[What to produce] Up to and including the line with "An arginine projects", please reproduce the lines below exactly, beginning with the first.

[Data records]

=-=-=-=-=

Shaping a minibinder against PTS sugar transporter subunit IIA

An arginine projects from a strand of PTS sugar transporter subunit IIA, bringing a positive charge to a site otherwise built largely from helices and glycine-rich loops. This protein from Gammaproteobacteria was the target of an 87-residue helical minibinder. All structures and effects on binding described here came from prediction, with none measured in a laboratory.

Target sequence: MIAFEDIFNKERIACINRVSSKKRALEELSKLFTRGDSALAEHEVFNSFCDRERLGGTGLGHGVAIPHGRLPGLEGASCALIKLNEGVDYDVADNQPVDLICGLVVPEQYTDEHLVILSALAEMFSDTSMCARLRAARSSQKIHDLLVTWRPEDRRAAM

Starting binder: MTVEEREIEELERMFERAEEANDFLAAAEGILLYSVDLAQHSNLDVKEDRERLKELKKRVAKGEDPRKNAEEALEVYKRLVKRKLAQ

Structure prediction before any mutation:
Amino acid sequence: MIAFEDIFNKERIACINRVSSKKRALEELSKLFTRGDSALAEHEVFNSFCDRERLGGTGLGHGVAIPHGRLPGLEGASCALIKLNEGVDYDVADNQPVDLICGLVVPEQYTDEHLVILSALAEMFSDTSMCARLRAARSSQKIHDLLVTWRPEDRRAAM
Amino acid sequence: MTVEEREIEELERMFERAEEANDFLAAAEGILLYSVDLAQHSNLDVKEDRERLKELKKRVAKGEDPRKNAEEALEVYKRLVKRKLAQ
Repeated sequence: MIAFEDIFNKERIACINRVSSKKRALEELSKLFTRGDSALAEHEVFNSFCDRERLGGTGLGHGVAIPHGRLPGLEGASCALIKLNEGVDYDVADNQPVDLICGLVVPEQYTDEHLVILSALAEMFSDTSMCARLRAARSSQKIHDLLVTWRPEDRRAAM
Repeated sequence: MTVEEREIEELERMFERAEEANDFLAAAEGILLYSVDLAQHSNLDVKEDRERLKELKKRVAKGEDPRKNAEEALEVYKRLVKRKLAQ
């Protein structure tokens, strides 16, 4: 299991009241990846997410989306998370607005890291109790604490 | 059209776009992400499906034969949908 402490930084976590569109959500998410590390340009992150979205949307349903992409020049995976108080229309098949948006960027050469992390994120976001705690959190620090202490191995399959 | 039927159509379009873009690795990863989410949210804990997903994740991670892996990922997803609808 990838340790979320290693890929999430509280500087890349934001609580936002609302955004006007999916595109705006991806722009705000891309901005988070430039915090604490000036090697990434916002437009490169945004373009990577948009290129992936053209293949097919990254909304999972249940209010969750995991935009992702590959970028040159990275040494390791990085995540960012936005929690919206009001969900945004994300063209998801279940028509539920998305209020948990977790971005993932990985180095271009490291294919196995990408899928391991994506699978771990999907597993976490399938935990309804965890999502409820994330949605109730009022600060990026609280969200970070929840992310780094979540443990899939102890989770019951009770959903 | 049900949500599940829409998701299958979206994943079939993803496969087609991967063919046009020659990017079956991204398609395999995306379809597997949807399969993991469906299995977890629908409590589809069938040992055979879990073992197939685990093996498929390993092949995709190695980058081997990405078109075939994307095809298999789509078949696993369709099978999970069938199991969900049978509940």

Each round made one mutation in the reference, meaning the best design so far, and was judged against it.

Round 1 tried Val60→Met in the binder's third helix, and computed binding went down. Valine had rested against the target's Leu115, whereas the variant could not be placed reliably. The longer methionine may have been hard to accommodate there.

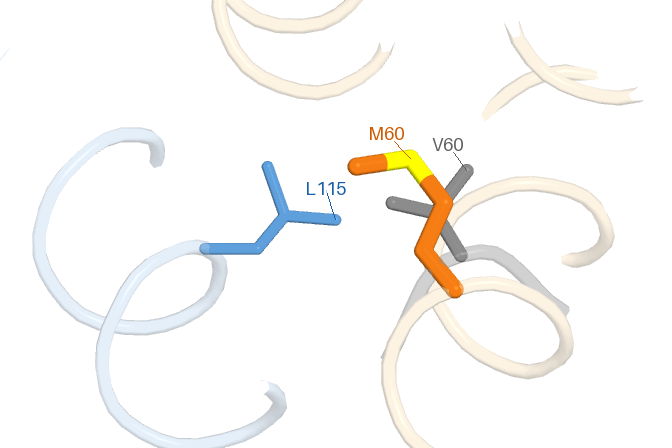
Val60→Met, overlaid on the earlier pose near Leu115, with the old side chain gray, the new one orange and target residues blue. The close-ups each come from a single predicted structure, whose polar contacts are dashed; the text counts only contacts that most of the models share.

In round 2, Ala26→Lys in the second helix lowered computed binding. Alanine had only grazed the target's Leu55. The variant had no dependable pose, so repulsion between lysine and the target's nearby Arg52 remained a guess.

=-=-=-=-=

[Exercise answer]
Shaping a minibinder against PTS sugar transporter subunit IIA

An arginine projects from a strand of PTS sugar transporter subunit IIA, bringing a positive charge to a site otherwise built largely from helices and glycine-rich loops. This protein from Gammaproteobacteria was the target of an 87-residue helical minibinder. All structures and effects on binding described here came from prediction, with none measured in a laboratory.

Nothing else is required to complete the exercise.